|Year : 2019 | Volume
| Issue : 4 | Page : 144-149
Mathematical simulations for studying the effectiveness of HTO removal mechanism from spent fuel storage bay and estimating the environmental releases
Lokesh Kumar1, Rajendrakumar B Oza2, Ranjit Sharma1, Rayroath K Gopalakrishnan1
1 Health Physics Division, Bhabha Atomic Research Centre, Mumbai, Maharashtra, India
2 Radiation Safety System Division, Bhabha Atomic Research Centre, Mumbai, Maharashtra, India
|Date of Submission||29-Aug-2019|
|Date of Acceptance||09-Oct-2019|
|Date of Web Publication||27-Jan-2020|
Mr. Lokesh Kumar
Health Physics Division, Bhabha Atomic Research Centre, Mumbai - 400 085, Maharashtra
Source of Support: None, Conflict of Interest: None
The diffusion of tritiated water (HTO) vapor from the spent fuel storage bay to the spent fuel storage building (SFSB) may lead to internal exposure to occupational workers. In order to reduce this internal exposure, air curtains are provided over the spent fuel storage bay to effectively remove HTO diffusing from spent fuel storage bay to SFSB. The radiation doses to the occupational workers are controlled well below the permissible level by monitoring the air concentration of HTO in the SFSB area. In the present study, it is brought out that few additional monitoring of air concentration of HTO above the spent fuel storage bay can give useful information about the effectiveness of air curtains in the removal of HTO and the estimation of environmental releases of HTO. A three-dimensional advection-diffusion-based model is developed to demonstrate the effectiveness of air curtains in the removal of HTO and for the estimation of environmental releases of HTO, utilizing these additional measurements. The study showed that air curtains are an effective mechanism to reduce the air concentration of HTO in SFSB and remove almost 50% of HTO activity using only around 24% of the ventilation air supplied to the SFSB. The environmental release rate of HTO estimated in this study was in good agreement with the measured release rate. The methodology developed here can also be utilized to carry out parametric studies to see the impact of changes in the parameters related with air curtains in the removal of HTO, thus for better designing of air curtains.

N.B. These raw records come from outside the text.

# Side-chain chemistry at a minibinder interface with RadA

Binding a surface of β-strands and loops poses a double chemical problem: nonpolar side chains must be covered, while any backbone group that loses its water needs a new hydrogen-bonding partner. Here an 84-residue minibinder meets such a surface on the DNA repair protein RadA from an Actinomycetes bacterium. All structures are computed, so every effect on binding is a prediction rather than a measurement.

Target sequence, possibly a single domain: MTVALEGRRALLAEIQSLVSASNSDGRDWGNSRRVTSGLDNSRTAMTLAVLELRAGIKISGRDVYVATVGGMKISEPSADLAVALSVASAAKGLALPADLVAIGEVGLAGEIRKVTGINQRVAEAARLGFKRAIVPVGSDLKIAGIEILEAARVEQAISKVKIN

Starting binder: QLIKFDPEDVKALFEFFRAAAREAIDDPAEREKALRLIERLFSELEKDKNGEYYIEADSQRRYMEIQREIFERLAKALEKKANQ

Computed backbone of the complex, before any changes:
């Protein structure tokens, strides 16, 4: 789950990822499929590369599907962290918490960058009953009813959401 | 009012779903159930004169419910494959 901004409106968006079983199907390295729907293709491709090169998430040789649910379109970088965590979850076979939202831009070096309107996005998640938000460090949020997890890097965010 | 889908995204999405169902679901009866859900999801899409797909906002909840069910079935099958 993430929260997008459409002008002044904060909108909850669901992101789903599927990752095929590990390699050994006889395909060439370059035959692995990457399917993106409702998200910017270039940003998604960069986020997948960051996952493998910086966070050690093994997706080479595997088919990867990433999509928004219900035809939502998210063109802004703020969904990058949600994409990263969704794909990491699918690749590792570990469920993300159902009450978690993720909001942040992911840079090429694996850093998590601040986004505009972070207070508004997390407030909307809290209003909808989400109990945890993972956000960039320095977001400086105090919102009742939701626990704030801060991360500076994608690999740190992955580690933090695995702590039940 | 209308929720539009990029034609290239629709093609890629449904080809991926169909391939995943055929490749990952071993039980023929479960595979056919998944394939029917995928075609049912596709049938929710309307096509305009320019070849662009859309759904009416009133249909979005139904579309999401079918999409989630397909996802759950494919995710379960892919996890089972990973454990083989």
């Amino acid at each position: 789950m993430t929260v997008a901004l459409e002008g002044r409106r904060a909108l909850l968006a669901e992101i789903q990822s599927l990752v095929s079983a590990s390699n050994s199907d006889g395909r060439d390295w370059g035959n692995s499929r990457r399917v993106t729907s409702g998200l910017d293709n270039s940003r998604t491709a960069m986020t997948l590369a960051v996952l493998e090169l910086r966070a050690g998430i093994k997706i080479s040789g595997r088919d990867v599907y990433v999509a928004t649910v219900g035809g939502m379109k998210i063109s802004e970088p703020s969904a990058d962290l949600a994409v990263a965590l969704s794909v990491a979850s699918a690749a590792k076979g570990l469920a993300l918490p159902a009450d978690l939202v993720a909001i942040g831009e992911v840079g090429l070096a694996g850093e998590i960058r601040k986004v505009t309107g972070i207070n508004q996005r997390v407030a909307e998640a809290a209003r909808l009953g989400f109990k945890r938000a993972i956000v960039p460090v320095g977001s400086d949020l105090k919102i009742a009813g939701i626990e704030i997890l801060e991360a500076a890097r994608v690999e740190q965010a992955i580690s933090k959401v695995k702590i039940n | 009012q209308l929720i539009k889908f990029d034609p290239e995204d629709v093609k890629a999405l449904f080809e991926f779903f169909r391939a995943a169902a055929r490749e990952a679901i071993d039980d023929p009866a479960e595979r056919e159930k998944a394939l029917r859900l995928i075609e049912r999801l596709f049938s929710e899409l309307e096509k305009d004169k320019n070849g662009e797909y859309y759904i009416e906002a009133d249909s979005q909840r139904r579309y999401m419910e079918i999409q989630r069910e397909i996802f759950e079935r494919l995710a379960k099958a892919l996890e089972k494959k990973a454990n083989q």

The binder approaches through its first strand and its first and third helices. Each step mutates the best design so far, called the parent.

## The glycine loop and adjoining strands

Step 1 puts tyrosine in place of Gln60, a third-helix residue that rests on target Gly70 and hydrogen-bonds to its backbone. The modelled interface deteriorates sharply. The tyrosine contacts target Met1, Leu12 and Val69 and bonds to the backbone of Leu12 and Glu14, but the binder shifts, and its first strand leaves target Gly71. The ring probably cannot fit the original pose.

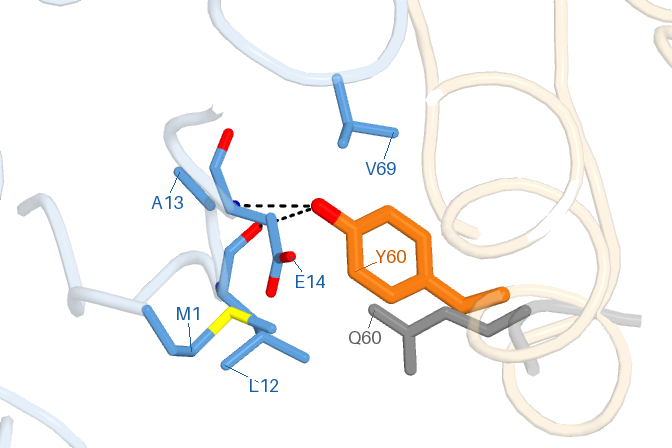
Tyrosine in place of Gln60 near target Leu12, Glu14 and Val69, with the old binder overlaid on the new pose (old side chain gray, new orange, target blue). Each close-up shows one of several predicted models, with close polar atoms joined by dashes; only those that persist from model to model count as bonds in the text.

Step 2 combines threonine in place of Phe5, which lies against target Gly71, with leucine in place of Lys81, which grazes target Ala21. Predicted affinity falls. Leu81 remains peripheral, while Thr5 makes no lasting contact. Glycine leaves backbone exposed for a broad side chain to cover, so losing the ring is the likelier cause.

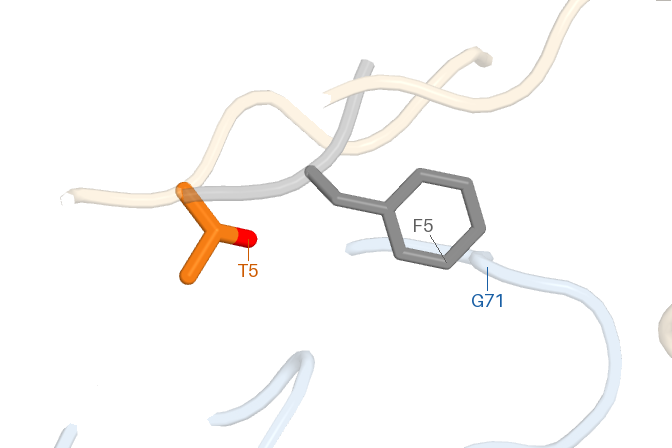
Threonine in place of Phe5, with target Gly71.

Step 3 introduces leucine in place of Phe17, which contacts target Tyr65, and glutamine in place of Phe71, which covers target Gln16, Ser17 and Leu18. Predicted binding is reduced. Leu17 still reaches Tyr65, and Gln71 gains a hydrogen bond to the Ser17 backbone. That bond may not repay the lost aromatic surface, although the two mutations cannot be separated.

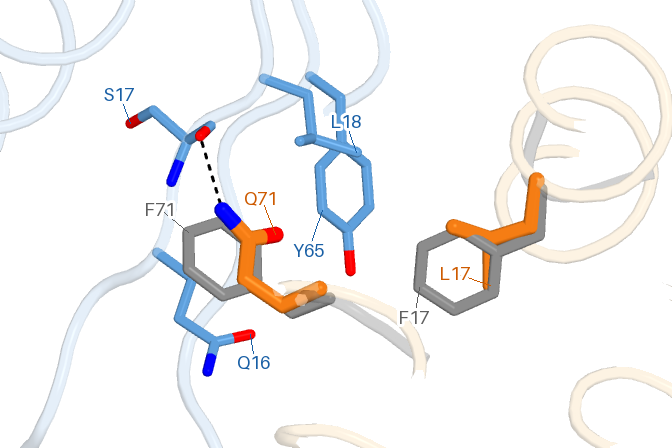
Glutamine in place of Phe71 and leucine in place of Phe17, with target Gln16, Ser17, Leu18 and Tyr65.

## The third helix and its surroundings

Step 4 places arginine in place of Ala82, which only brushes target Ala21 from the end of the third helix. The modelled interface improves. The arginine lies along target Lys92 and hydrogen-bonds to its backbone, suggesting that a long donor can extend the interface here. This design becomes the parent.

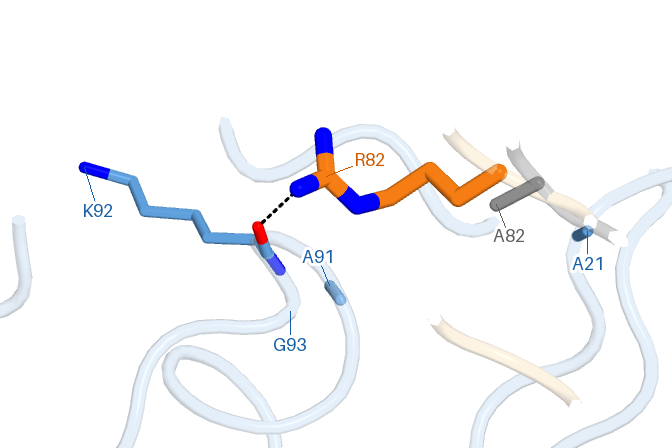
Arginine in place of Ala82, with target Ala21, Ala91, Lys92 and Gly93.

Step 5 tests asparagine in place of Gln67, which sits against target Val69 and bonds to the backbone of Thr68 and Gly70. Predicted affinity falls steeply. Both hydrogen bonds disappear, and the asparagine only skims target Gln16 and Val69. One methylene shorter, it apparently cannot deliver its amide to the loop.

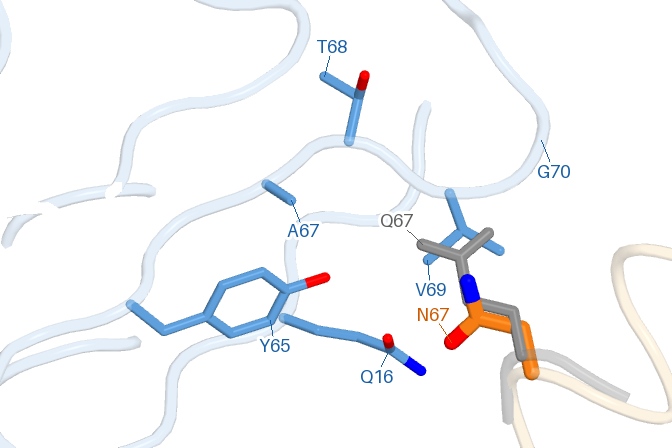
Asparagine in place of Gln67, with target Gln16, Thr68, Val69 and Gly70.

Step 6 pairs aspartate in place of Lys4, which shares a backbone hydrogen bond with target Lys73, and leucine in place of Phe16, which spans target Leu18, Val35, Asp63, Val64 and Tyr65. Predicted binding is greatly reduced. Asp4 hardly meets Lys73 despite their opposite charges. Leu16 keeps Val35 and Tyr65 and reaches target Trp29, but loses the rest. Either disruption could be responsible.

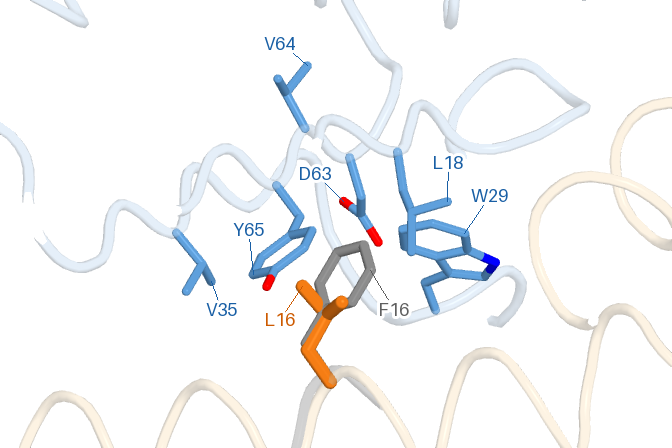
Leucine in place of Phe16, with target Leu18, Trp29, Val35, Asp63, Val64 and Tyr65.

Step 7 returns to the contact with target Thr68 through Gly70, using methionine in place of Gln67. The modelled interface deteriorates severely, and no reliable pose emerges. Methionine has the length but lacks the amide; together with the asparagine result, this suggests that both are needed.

Keywords: Advection-diffusion, air curtains, modeling, spent fuel storage bay, tritiated water
|How to cite this article:|
Kumar L, Oza RB, Sharma R, Gopalakrishnan RK. Mathematical simulations for studying the effectiveness of HTO removal mechanism from spent fuel storage bay and estimating the environmental releases. Radiat Prot Environ 2019;42:144-9
|How to cite this URL:|
Kumar L, Oza RB, Sharma R, Gopalakrishnan RK. Mathematical simulations for studying the effectiveness of HTO removal mechanism from spent fuel storage bay and estimating the environmental releases. Radiat Prot Environ [serial online] 2019 [cited 2021 Apr 13];42:144-9. Available from: https://www.rpe.org.in/text.asp?2019/42/4/144/276920
| Introduction|| |
The main source of tritium in heavy water moderated and cooled nuclear reactor is the neutron capture by the deuterium. Tritium is also produced in fuel as the product of ternary fission. It rapidly converts into tritiated water (HTO) when it comes to the environment. Since HTO vapor is easily absorbed by the human body through skin and inhalation, it results in internal radiation exposure.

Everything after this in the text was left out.